高市早苗8月15日没有进入靖国神社正式参拜,但以自民党总裁身份供奉“玉串料”,也就是祭祀费。新华社报道还提到,她在参加“全国战殁者追悼仪式”前进行了遥拜。与此同时,日本防卫大臣小泉进次郎、地方创生担当大臣黄川田仁志、经济安全保障担当大臣小野田纪美、经济财政担当大臣城内实4名现任阁僚先后前往参拜,自民党多名高层也一同出现。
这就很难再解释成普通的私人祭奠。政治人物当然可以说是“以党首身份”,也可以强调祭祀费由个人承担,但身份不是雨衣,需要时披上,不需要时就挂回门后。一个现任首相、一个现任防卫大臣,在日本战败投降日围绕供奉甲级战犯的场所作出政治动作,亚洲邻国关心的自然是他们代表怎样的历史态度,而不是收据抬头写了什么。
靖国神社为什么敏感,原因并不复杂。那里供奉有包括东条英机在内的14名二战甲级战犯。1978年,这批甲级战犯被合祀。此后,日本政客每一次参拜、供奉祭品,都会触碰亚洲受害国对侵略战争的历史记忆。普通民众悼念亲属是一回事,掌握公权力的政治人物向供奉甲级战犯的场所表达敬意,则完全是另一回事。
更值得警惕的是现实背景。近年来,日本不断增加防卫投入,推进远程导弹部署,放宽武器出口限制,持续强化所谓反击能力。历史问题如果单独出现,还可以有人辩称只是右翼政客“怀旧”;可当淡化侵略责任与扩军备武同时出现,性质就不同了。一个国家怎样看待过去,往往会影响它怎样设计未来。
高市早苗在8月15日“全国战殁者追悼仪式”致辞中,没有提及日本当年对亚洲邻国发动侵略战争造成的深重灾难,也没有为侵略历史道歉。外交部8月17日明确指出,她回避“反省”“教训”,模糊侵略罪责。嘴上把责任说轻一点,行动上又向战犯象征靠近,这种组合自然难以让周边国家安心。
值得注意的是,反对这种做法的并不只有中国。
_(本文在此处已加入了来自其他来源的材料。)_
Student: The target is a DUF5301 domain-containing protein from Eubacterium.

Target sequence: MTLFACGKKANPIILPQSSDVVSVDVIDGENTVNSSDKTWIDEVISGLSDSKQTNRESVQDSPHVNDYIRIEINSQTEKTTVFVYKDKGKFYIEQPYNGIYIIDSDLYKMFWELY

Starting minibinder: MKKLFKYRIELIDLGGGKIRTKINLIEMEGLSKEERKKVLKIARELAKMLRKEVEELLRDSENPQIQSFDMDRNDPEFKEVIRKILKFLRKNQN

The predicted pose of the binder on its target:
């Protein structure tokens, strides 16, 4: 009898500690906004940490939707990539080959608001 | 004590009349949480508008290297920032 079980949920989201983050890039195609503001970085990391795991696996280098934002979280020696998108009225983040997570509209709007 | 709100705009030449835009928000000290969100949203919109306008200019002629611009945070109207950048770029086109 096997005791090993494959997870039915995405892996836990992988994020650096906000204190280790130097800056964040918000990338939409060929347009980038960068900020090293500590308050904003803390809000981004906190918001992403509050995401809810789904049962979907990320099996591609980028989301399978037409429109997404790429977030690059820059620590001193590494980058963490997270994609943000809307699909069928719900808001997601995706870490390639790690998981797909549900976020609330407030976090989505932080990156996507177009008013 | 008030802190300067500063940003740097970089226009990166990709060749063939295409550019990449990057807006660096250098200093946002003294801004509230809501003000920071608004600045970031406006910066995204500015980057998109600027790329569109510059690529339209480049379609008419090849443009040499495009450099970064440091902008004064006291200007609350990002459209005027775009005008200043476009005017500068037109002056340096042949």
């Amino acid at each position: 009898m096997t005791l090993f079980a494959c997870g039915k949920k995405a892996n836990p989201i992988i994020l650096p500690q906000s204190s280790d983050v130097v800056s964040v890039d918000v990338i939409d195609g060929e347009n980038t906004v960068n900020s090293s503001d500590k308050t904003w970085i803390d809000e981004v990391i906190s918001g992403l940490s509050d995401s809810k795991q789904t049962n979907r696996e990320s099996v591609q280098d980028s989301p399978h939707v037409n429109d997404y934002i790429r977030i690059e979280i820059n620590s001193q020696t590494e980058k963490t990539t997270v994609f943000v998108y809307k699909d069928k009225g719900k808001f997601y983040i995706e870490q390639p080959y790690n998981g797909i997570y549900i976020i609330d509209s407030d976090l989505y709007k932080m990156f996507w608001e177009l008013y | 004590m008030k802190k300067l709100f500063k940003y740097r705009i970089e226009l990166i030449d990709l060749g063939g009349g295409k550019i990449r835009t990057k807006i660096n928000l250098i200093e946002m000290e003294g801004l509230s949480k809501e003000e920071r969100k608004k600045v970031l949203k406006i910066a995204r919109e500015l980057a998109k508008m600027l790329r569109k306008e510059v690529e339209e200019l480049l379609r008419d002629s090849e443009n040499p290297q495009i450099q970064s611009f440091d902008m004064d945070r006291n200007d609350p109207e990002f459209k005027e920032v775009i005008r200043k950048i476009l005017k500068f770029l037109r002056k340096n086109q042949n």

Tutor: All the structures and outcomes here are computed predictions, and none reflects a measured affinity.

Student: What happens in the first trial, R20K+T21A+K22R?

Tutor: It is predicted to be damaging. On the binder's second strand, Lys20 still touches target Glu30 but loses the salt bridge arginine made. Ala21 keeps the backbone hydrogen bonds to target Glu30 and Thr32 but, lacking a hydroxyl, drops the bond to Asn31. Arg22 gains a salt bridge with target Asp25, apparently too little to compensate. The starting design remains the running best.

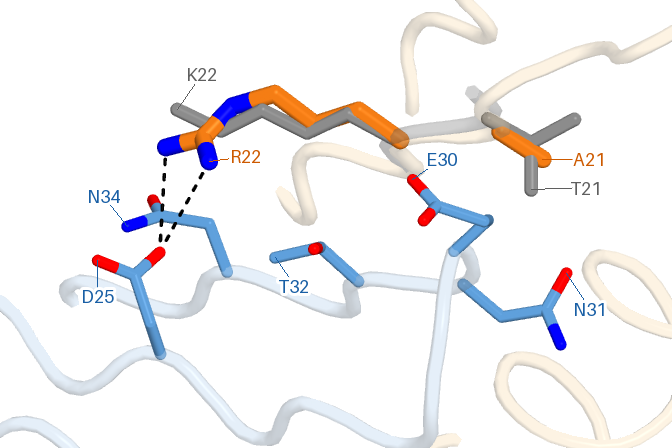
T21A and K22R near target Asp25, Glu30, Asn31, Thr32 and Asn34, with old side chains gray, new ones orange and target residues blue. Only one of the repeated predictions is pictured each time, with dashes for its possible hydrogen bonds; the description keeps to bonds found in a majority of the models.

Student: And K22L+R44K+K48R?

日本国内同样有不少爱好和平人士举行集会和游行,反对参拜靖国神社,要求政客正视侵略战争责任。日本学者和和平团体也公开表达担忧。这说明问题的核心并非中日之间谁和谁“赌气”,而是日本能否真正处理好侵略历史、军国主义记忆与现实安全政策之间的关系。
2026年还是东京审判开庭80周年。战后日本能够重返国际社会,一个重要前提就是承认战败结果和战后国际秩序。如今部分右翼政客一边享受和平发展带来的国家地位,一边又不断给军国主义历史符号递“香火”,难免给人一种账本只想看收入、不想看欠账的感觉。
“战犯神社”这四个字真正释放的信号,是中方在历史原则问题上的边界越来越清楚。中国反对的不是日本人民,更不是正常的中日交流,而是任何美化侵略、为战犯翻案、淡化战争责任的政治操作。中国始终强调以史为鉴、面向未来,因为真正稳定的和平,从来不是靠忘记历史换来的,而是靠正视历史守住的。
日本若真希望得到亚洲邻国长期信任,最有效的办法不是给历史问题换包装,也不是研究怎样参拜才显得“没那么正式”,而是同军国主义彻底切割。名字可以换一种说法,身份可以临时切换,祭祀费也可以强调“个人名义”,但14名甲级战犯就供奉在那里。历史不会陪着政治人物玩文字游戏,这才是“战犯神社”四个字最沉的一层意思。